Every entry should be repeated exactly. Omit the pictures.

*** Data under study Section Begins ***

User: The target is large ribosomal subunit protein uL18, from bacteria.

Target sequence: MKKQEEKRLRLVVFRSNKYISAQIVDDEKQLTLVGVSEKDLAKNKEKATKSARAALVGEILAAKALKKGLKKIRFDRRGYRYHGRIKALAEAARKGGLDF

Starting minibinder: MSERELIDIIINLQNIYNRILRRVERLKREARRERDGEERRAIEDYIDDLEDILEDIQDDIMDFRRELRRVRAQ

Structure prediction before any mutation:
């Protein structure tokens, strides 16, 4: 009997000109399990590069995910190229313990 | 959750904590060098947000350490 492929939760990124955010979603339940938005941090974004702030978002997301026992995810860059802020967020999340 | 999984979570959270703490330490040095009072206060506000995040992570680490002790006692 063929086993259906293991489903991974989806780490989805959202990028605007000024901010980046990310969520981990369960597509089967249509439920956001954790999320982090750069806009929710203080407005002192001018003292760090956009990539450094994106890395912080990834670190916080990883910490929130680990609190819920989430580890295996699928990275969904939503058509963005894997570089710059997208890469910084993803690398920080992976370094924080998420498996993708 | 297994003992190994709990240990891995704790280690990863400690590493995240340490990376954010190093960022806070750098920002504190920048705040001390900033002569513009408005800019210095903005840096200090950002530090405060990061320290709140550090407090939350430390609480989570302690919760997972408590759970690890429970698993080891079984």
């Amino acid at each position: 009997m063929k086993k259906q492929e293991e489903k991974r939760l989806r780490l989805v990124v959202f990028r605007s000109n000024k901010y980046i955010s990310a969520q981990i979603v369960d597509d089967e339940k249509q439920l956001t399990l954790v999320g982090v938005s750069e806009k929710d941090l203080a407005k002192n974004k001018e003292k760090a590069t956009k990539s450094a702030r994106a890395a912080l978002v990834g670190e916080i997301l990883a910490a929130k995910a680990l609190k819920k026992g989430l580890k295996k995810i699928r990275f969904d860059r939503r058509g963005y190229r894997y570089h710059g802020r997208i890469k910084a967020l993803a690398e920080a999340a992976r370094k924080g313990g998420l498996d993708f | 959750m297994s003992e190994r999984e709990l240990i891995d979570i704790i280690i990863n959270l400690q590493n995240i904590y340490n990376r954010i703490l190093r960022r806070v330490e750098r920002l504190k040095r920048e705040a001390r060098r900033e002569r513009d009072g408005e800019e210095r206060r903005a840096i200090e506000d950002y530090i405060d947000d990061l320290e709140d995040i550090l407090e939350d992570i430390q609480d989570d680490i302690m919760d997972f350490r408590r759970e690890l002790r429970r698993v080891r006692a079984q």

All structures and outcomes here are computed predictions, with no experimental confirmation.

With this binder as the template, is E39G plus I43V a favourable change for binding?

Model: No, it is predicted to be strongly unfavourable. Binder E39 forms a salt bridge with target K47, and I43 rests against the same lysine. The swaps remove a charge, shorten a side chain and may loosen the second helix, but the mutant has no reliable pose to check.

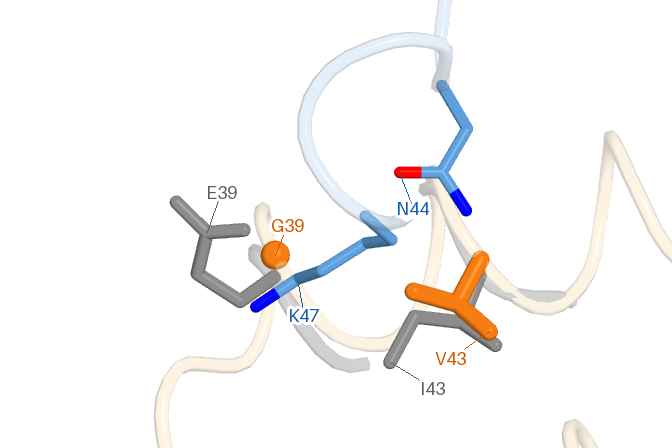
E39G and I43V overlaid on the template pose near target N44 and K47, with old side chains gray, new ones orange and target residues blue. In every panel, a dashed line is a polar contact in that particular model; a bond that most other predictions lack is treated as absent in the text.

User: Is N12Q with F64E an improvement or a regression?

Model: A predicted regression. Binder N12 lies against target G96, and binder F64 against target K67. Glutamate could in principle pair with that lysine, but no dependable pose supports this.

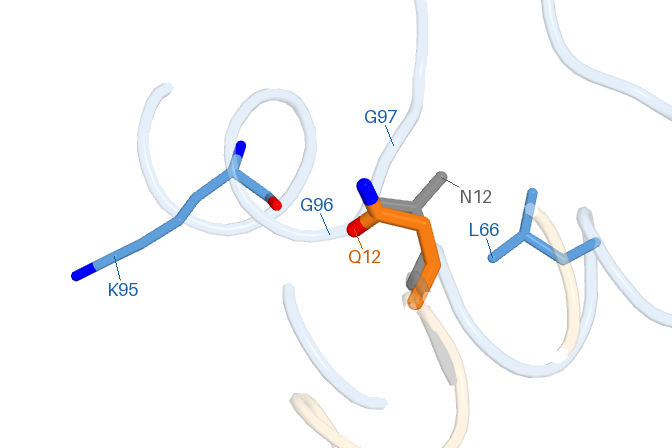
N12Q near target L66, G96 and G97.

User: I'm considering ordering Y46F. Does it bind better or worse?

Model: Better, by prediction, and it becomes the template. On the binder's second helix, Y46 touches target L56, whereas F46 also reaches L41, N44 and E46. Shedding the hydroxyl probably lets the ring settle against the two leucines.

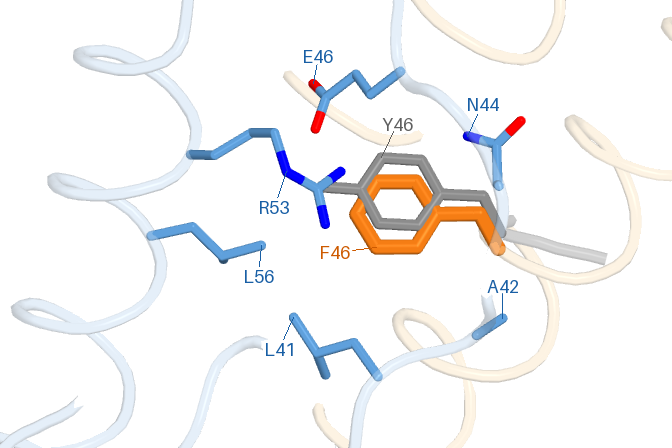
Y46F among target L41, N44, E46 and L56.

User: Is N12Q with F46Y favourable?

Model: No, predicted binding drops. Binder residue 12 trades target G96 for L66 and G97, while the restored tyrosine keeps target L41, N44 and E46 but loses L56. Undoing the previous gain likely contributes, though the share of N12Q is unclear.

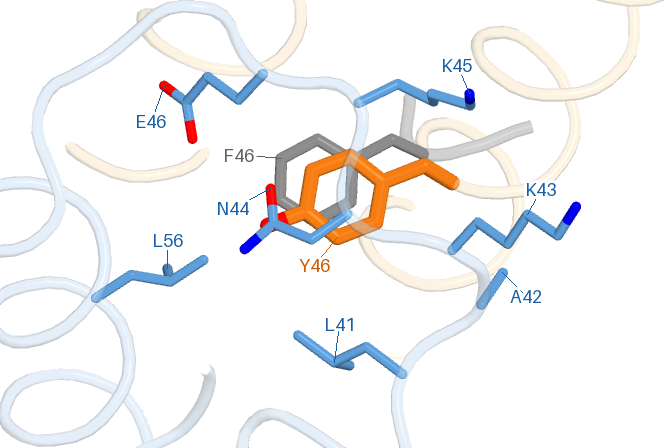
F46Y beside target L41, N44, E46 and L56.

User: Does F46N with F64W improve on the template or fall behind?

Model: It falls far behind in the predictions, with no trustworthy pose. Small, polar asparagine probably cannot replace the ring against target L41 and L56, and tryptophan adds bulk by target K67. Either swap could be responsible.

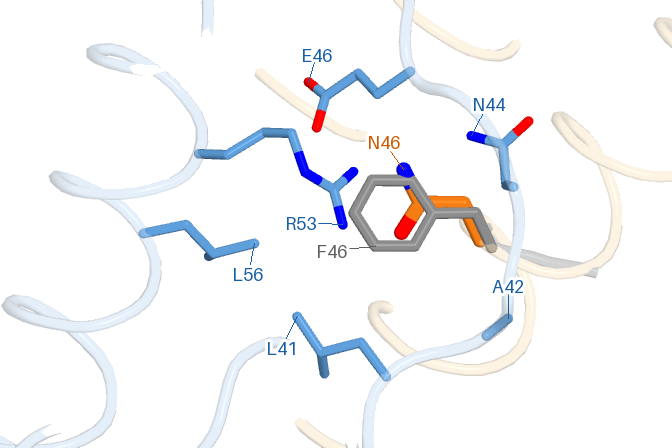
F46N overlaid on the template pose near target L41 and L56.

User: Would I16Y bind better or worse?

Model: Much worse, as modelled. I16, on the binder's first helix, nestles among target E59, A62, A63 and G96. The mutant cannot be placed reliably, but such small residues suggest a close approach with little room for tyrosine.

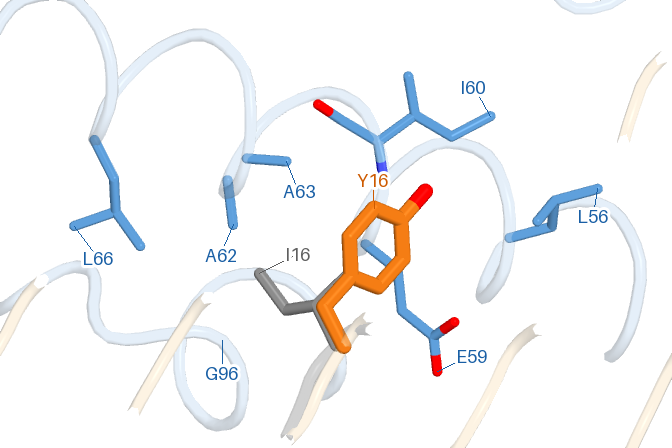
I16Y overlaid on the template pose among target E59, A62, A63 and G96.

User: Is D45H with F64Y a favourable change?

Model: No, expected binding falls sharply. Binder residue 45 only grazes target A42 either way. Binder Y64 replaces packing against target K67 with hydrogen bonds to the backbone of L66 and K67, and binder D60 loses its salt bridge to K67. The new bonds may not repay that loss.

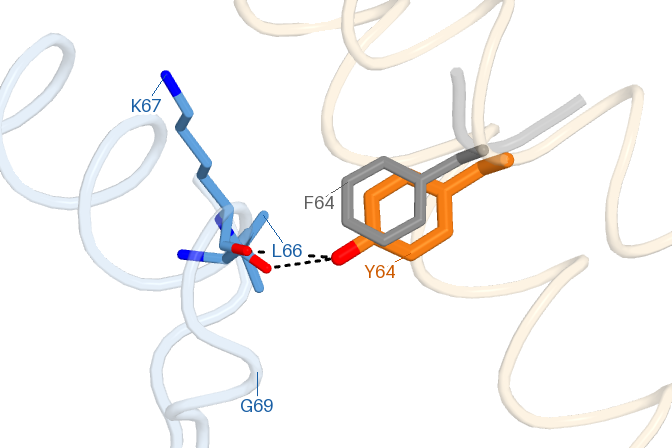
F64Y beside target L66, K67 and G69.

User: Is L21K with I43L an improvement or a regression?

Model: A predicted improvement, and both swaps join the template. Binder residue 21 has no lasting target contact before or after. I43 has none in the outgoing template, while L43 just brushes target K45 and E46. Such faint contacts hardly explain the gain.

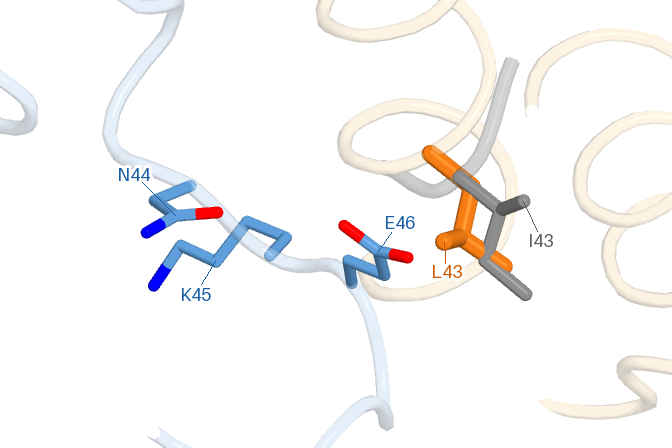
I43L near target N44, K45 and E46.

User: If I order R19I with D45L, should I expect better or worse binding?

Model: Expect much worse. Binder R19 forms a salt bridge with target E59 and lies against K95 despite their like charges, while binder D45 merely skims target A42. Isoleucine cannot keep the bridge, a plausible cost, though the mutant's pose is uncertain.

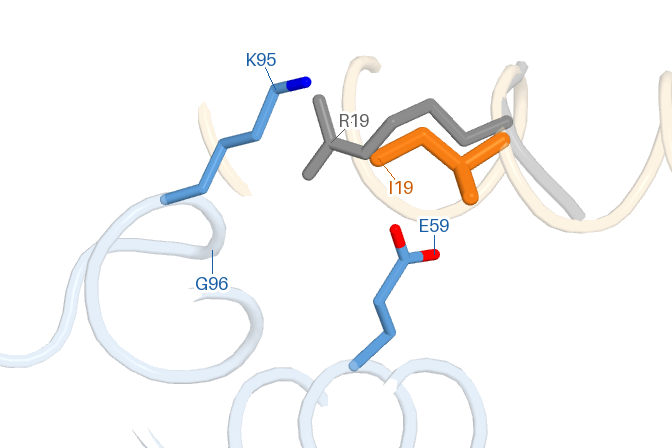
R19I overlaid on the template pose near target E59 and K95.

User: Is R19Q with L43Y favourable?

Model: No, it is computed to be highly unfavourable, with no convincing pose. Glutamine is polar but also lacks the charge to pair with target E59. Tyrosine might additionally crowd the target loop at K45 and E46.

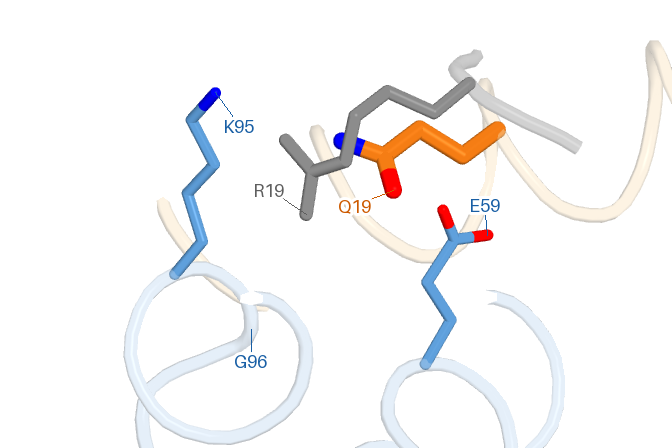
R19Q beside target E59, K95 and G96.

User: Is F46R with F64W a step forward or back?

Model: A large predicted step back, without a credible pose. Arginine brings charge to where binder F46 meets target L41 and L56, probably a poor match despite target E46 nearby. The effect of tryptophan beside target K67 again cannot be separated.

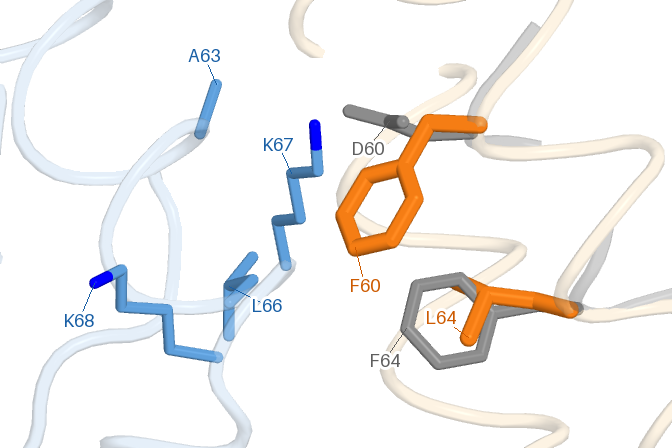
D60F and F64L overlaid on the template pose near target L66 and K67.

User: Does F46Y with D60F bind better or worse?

*** Data under study Section Ends ***

● **Exercise response**:
User: The target is large ribosomal subunit protein uL18, from bacteria.

Target sequence: MKKQEEKRLRLVVFRSNKYISAQIVDDEKQLTLVGVSEKDLAKNKEKATKSARAALVGEILAAKALKKGLKKIRFDRRGYRYHGRIKALAEAARKGGLDF

Starting minibinder: MSERELIDIIINLQNIYNRILRRVERLKREARRERDGEERRAIEDYIDDLEDILEDIQDDIMDFRRELRRVRAQ

Structure prediction before any mutation:
């Protein structure tokens, strides 16, 4: 009997000109399990590069995910190229313990 | 959750904590060098947000350490 492929939760990124955010979603339940938005941090974004702030978002997301026992995810860059802020967020999340 | 999984979570959270703490330490040095009072206060506000995040992570680490002790006692 063929086993259906293991489903991974989806780490989805959202990028605007000024901010980046990310969520981990369960597509089967249509439920956001954790999320982090750069806009929710203080407005002192001018003292760090956009990539450094994106890395912080990834670190916080990883910490929130680990609190819920989430580890295996699928990275969904939503058509963005894997570089710059997208890469910084993803690398920080992976370094924080998420498996993708 | 297994003992190994709990240990891995704790280690990863400690590493995240340490990376954010190093960022806070750098920002504190920048705040001390900033002569513009408005800019210095903005840096200090950002530090405060990061320290709140550090407090939350430390609480989570302690919760997972408590759970690890429970698993080891079984």
């Amino acid at each position: 009997m063929k086993k259906q492929e293991e489903k991974r939760l989806r780490l989805v990124v959202f990028r605007s000109n000024k901010y980046i955010s990310a969520q981990i979603v369960d597509d089967e339940k249509q439920l956001t399990l954790v999320g982090v938005s750069e806009k929710d941090l203080a407005k002192n974004k001018e003292k760090a590069t956009k990539s450094a702030r994106a890395a912080l978002v990834g670190e916080i997301l990883a910490a929130k995910a680990l609190k819920k026992g989430l580890k295996k995810i699928r990275f969904d860059r939503r058509g963005y190229r894997y570089h710059g802020r997208i890469k910084a967020l993803a690398e920080a999340a992976r370094k924080g313990g998420l498996d993708f | 959750m297994s003992e190994r999984e709990l240990i891995d979570i704790i280690i990863n959270l400690q590493n995240i904590y340490n990376r954010i703490l190093r960022r806070v330490e750098r920002l504190k040095r920048e705040a001390r060098r900033e002569r513009d009072g408005e800019e210095r206060r903005a840096i200090e506000d950002y530090i405060d947000d990061l320290e709140d995040i550090l407090e939350d992570i430390q609480d989570d680490i302690m919760d997972f350490r408590r759970e690890l002790r429970r698993v080891r006692a079984q």

All structures and outcomes here are computed predictions, with no experimental confirmation.

With this binder as the template, is E39G plus I43V a favourable change for binding?

Model: No, it is predicted to be strongly unfavourable. Binder E39 forms a salt bridge with target K47, and I43 rests against the same lysine. The swaps remove a charge, shorten a side chain and may loosen the second helix, but the mutant has no reliable pose to check.

E39G and I43V overlaid on the template pose near target N44 and K47, with old side chains gray, new ones orange and target residues blue. In every panel, a dashed line is a polar contact in that particular model; a bond that most other predictions lack is treated as absent in the text.

User: Is N12Q with F64E an improvement or a regression?

Model: A predicted regression. Binder N12 lies against target G96, and binder F64 against target K67. Glutamate could in principle pair with that lysine, but no dependable pose supports this.

N12Q near target L66, G96 and G97.

User: I'm considering ordering Y46F. Does it bind better or worse?

Model: Better, by prediction, and it becomes the template. On the binder's second helix, Y46 touches target L56, whereas F46 also reaches L41, N44 and E46. Shedding the hydroxyl probably lets the ring settle against the two leucines.

Y46F among target L41, N44, E46 and L56.

User: Is N12Q with F46Y favourable?

Model: No, predicted binding drops. Binder residue 12 trades target G96 for L66 and G97, while the restored tyrosine keeps target L41, N44 and E46 but loses L56. Undoing the previous gain likely contributes, though the share of N12Q is unclear.

F46Y beside target L41, N44, E46 and L56.

User: Does F46N with F64W improve on the template or fall behind?

Model: It falls far behind in the predictions, with no trustworthy pose. Small, polar asparagine probably cannot replace the ring against target L41 and L56, and tryptophan adds bulk by target K67. Either swap could be responsible.

F46N overlaid on the template pose near target L41 and L56.

User: Would I16Y bind better or worse?

Model: Much worse, as modelled. I16, on the binder's first helix, nestles among target E59, A62, A63 and G96. The mutant cannot be placed reliably, but such small residues suggest a close approach with little room for tyrosine.

I16Y overlaid on the template pose among target E59, A62, A63 and G96.

User: Is D45H with F64Y a favourable change?

Model: No, expected binding falls sharply. Binder residue 45 only grazes target A42 either way. Binder Y64 replaces packing against target K67 with hydrogen bonds to the backbone of L66 and K67, and binder D60 loses its salt bridge to K67. The new bonds may not repay that loss.

F64Y beside target L66, K67 and G69.

User: Is L21K with I43L an improvement or a regression?

Model: A predicted improvement, and both swaps join the template. Binder residue 21 has no lasting target contact before or after. I43 has none in the outgoing template, while L43 just brushes target K45 and E46. Such faint contacts hardly explain the gain.

I43L near target N44, K45 and E46.

User: If I order R19I with D45L, should I expect better or worse binding?

Model: Expect much worse. Binder R19 forms a salt bridge with target E59 and lies against K95 despite their like charges, while binder D45 merely skims target A42. Isoleucine cannot keep the bridge, a plausible cost, though the mutant's pose is uncertain.

R19I overlaid on the template pose near target E59 and K95.

User: Is R19Q with L43Y favourable?

Model: No, it is computed to be highly unfavourable, with no convincing pose. Glutamine is polar but also lacks the charge to pair with target E59. Tyrosine might additionally crowd the target loop at K45 and E46.

R19Q beside target E59, K95 and G96.

User: Is F46R with F64W a step forward or back?

Model: A large predicted step back, without a credible pose. Arginine brings charge to where binder F46 meets target L41 and L56, probably a poor match despite target E46 nearby. The effect of tryptophan beside target K67 again cannot be separated.

D60F and F64L overlaid on the template pose near target L66 and K67.

User: Does F46Y with D60F bind better or worse?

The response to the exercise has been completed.